What this task involves
Go through the records and give each one again exactly, omitting the images.

*** Provided entries Section Begins ***

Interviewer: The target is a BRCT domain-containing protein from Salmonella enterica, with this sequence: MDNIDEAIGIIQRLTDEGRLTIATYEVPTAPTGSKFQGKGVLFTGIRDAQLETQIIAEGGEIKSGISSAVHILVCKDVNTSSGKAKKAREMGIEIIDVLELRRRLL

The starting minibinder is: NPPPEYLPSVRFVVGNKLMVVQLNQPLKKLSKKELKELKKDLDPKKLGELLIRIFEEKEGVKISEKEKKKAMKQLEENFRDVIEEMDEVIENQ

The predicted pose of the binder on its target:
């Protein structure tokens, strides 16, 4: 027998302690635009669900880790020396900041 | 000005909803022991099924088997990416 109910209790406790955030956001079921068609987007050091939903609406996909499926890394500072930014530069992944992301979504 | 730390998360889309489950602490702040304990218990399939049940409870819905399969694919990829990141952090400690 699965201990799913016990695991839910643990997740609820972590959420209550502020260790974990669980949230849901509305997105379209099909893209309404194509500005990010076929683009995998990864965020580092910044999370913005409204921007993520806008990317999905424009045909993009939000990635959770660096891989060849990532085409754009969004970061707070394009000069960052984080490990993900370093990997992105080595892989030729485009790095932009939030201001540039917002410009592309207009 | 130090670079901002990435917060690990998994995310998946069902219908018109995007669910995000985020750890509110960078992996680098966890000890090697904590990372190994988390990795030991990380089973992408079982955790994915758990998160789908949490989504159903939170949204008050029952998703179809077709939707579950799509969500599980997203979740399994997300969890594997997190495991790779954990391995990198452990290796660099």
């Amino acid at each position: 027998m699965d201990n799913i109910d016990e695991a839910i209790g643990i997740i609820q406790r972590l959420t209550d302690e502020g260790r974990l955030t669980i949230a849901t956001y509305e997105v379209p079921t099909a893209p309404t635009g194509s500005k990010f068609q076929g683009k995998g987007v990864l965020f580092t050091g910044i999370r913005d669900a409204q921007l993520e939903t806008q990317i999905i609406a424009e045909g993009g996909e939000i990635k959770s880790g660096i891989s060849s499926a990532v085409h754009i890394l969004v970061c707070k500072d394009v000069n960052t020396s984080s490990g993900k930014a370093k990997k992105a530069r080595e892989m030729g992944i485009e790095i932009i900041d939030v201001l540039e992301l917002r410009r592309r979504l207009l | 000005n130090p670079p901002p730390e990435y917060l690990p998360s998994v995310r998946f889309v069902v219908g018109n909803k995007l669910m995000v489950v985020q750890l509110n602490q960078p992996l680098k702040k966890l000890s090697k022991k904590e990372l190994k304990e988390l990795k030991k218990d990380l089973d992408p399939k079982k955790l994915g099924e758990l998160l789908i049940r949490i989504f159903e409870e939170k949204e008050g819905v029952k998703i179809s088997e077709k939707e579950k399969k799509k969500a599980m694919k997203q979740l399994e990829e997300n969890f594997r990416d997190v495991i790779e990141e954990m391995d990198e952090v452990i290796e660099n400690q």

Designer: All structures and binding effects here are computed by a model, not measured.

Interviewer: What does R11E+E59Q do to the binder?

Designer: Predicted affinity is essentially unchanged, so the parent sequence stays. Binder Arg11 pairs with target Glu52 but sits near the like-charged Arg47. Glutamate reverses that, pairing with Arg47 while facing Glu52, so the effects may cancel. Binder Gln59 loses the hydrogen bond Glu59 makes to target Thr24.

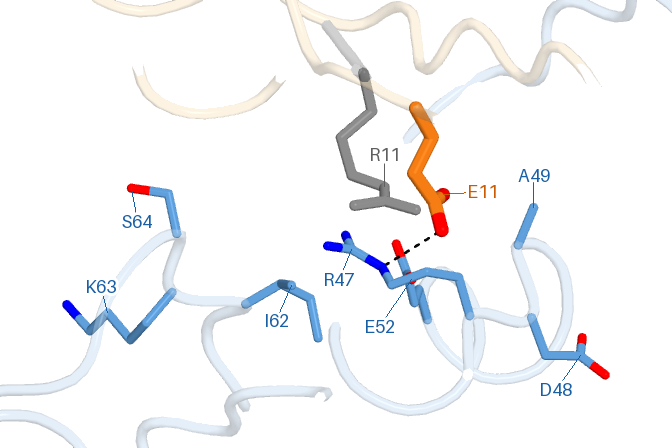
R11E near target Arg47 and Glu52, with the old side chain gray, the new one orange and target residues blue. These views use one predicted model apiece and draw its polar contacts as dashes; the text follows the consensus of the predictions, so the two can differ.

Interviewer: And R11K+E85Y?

*** Provided entries Section Ends ***

Task output
Interviewer: The target is a BRCT domain-containing protein from Salmonella enterica, with this sequence: MDNIDEAIGIIQRLTDEGRLTIATYEVPTAPTGSKFQGKGVLFTGIRDAQLETQIIAEGGEIKSGISSAVHILVCKDVNTSSGKAKKAREMGIEIIDVLELRRRLL

The starting minibinder is: NPPPEYLPSVRFVVGNKLMVVQLNQPLKKLSKKELKELKKDLDPKKLGELLIRIFEEKEGVKISEKEKKKAMKQLEENFRDVIEEMDEVIENQ

The predicted pose of the binder on its target:
């Protein structure tokens, strides 16, 4: 027998302690635009669900880790020396900041 | 000005909803022991099924088997990416 109910209790406790955030956001079921068609987007050091939903609406996909499926890394500072930014530069992944992301979504 | 730390998360889309489950602490702040304990218990399939049940409870819905399969694919990829990141952090400690 699965201990799913016990695991839910643990997740609820972590959420209550502020260790974990669980949230849901509305997105379209099909893209309404194509500005990010076929683009995998990864965020580092910044999370913005409204921007993520806008990317999905424009045909993009939000990635959770660096891989060849990532085409754009969004970061707070394009000069960052984080490990993900370093990997992105080595892989030729485009790095932009939030201001540039917002410009592309207009 | 130090670079901002990435917060690990998994995310998946069902219908018109995007669910995000985020750890509110960078992996680098966890000890090697904590990372190994988390990795030991990380089973992408079982955790994915758990998160789908949490989504159903939170949204008050029952998703179809077709939707579950799509969500599980997203979740399994997300969890594997997190495991790779954990391995990198452990290796660099």
């Amino acid at each position: 027998m699965d201990n799913i109910d016990e695991a839910i209790g643990i997740i609820q406790r972590l959420t209550d302690e502020g260790r974990l955030t669980i949230a849901t956001y509305e997105v379209p079921t099909a893209p309404t635009g194509s500005k990010f068609q076929g683009k995998g987007v990864l965020f580092t050091g910044i999370r913005d669900a409204q921007l993520e939903t806008q990317i999905i609406a424009e045909g993009g996909e939000i990635k959770s880790g660096i891989s060849s499926a990532v085409h754009i890394l969004v970061c707070k500072d394009v000069n960052t020396s984080s490990g993900k930014a370093k990997k992105a530069r080595e892989m030729g992944i485009e790095i932009i900041d939030v201001l540039e992301l917002r410009r592309r979504l207009l | 000005n130090p670079p901002p730390e990435y917060l690990p998360s998994v995310r998946f889309v069902v219908g018109n909803k995007l669910m995000v489950v985020q750890l509110n602490q960078p992996l680098k702040k966890l000890s090697k022991k904590e990372l190994k304990e988390l990795k030991k218990d990380l089973d992408p399939k079982k955790l994915g099924e758990l998160l789908i049940r949490i989504f159903e409870e939170k949204e008050g819905v029952k998703i179809s088997e077709k939707e579950k399969k799509k969500a599980m694919k997203q979740l399994e990829e997300n969890f594997r990416d997190v495991i790779e990141e954990m391995d990198e952090v452990i290796e660099n400690q």

Designer: All structures and binding effects here are computed by a model, not measured.

Interviewer: What does R11E+E59Q do to the binder?

Designer: Predicted affinity is essentially unchanged, so the parent sequence stays. Binder Arg11 pairs with target Glu52 but sits near the like-charged Arg47. Glutamate reverses that, pairing with Arg47 while facing Glu52, so the effects may cancel. Binder Gln59 loses the hydrogen bond Glu59 makes to target Thr24.

R11E near target Arg47 and Glu52, with the old side chain gray, the new one orange and target residues blue. These views use one predicted model apiece and draw its polar contacts as dashes; the text follows the consensus of the predictions, so the two can differ.

Interviewer: And R11K+E85Y?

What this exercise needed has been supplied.